CMS has chosen to take a largely “mechanical” approach to selection of the products for negotiation. CMS simply selected the eligible products with the greatest Medicare Part D gross spend over the prior year, only excluding those that have an existing biosimilar competition (i.e., Humira, Revlimid and Lantus Solostar) or that are ineligible for negotiation due to insufficient time on the market (Ozempic and Trulicity, both of which are expected to become eligible for negotiation in 2025 and 2026, respectively). Notably, CMS has appeared to eschew any other assessment criteria beyond total Medicare spend in the prior year, not considering either history of price increases or total potential lifetime savings.
There were a few modest surprises on the list. Some commentators were surprised CMS selected for 2026 agents, including Januvia, Stelara and Novo Nordisk’s insulin despite the strong potential that each will face generic/biosimilar competition and pricing decline shortly, even in the absence of negotiation, rather than selecting agents with greater remaining patent protection. If generics/biosimilars for these drugs enter the market ahead of negotiations, these products may be excluded from the process. Additionally, CMS’ decision to aggregate multiple Novo Nordisk insulin products (NovoLog and Fiasp) was not widely anticipated.
One key takeaway from the selected list is that discounts are likely to be substantial, but to what extent remains unknown. Four of the 10 drugs (Enbrel, Januvia, NovoLog, and Stelara) selected will have been on the market for more than 16 years at the time of MFP implementation; for those therapies, the minimum discount will be 60% versus the average net price compared to just 25% for therapies launched more recently.
Biopharma manufacturers have continued to respond aggressively to the IRA, with this announcement representing the first major step in the process
Prior to the announcement, six of the affected biopharmaceutical manufacturers (Astellas, AstraZeneca, Boehringer Ingelheim, Bristol Myers Squibb, Johnson & Johnson and Merck) had filed lawsuits against CMS; Novartis filed suit soon after. Astellas had filed suit in July; however, when its Pfizer-partnered Xtandi was not included for negotiation (as was expected), it withdrew the lawsuit. These lawsuits argue that the legislation infringes on the First Amendment (by compelling speech), Fifth Amendment (by taking property without due process and fair compensation) and, in some cases, the Eighth Amendment (by imposing excessive fines).
Separately, AstraZeneca claims the IRA directly counteracts provisions set forth in the Orphan Drug Act, which may disincentivize development of critical medications for patients with rare diseases. Additionally, pharma executives and lobbyists have displayed harsh criticism of the legislation and more lawsuits are likely to ensue.
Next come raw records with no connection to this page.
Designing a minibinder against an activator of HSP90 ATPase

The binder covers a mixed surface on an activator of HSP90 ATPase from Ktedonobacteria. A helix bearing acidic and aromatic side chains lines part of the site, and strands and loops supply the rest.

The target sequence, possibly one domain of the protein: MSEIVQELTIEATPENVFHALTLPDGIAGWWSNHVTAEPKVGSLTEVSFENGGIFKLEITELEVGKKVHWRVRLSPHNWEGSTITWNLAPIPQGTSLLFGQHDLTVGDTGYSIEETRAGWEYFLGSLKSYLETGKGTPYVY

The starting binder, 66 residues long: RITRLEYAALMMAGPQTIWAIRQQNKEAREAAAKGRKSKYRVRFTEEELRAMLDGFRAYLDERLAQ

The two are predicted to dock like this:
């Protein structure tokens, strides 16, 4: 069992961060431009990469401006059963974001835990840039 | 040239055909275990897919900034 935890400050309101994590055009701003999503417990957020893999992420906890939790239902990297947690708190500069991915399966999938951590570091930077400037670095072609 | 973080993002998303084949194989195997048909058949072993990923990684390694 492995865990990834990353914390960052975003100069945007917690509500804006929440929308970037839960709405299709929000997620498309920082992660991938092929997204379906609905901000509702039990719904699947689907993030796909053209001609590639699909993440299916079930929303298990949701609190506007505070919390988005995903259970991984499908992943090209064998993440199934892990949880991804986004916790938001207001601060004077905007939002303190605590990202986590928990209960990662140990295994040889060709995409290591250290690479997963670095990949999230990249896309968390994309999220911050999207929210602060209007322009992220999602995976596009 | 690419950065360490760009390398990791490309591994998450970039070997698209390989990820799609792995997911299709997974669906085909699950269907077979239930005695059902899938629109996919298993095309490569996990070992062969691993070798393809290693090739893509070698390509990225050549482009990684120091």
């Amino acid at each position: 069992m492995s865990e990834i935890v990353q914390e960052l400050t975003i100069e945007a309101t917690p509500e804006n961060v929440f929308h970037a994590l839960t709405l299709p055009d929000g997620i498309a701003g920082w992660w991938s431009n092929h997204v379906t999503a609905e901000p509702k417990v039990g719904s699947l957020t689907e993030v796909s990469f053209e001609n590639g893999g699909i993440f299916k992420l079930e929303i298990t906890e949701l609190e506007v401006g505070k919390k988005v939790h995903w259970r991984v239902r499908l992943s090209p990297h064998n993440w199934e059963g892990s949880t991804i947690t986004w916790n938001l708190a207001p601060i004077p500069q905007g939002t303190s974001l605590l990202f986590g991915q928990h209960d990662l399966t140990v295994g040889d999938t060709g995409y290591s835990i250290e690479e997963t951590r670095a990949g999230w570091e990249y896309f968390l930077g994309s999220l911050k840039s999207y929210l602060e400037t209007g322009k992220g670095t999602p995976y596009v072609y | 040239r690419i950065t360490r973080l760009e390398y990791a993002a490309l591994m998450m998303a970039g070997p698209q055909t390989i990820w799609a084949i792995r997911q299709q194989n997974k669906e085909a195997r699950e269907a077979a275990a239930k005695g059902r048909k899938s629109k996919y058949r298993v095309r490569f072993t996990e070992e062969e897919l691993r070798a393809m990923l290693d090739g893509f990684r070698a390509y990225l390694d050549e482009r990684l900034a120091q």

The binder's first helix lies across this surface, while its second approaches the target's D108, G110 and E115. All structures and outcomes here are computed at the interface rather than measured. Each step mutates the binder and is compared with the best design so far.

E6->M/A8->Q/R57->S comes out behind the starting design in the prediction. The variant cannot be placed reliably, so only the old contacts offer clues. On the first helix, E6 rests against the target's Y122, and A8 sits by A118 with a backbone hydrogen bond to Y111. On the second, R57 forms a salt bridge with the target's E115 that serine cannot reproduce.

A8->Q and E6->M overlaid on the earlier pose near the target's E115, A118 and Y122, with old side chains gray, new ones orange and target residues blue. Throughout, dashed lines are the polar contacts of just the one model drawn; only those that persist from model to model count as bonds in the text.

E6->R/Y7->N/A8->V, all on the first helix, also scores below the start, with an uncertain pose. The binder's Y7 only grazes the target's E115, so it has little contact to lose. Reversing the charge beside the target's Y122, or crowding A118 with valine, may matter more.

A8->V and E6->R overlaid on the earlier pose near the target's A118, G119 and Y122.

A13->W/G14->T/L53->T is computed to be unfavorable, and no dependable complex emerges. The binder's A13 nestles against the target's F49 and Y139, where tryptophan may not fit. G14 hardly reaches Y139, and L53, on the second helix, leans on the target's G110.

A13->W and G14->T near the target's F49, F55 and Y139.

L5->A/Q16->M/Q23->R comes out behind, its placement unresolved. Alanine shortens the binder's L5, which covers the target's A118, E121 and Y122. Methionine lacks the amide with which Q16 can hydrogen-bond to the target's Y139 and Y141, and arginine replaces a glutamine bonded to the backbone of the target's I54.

On Oct. 1, manufacturers must agree to negotiate or they will face substantial penalties. Despite manufacturer objection, without remediation from the court, pharmas are expected to agree to negotiation. Any company that does not negotiate has the option of either (1) removing all products, not just the product subject to negotiation, from all federal health programs including Medicare Parts B and D or (2) face an escalating excise tax on the negotiated product that will reach 95% of the product’s sale price within nine months. If manufacturers agree to negotiation but do not provide the required information to support CMS assessment or otherwise fail to comply with the negotiation process, they are subject to fines of $1 million per day.
This negotiation will continue throughout the fall and into 2024, with the negotiated price of these 10 drugs published on Sept. 1, 2024 (see Figure 4). The negotiated prices for these drugs will go into effect in 2026.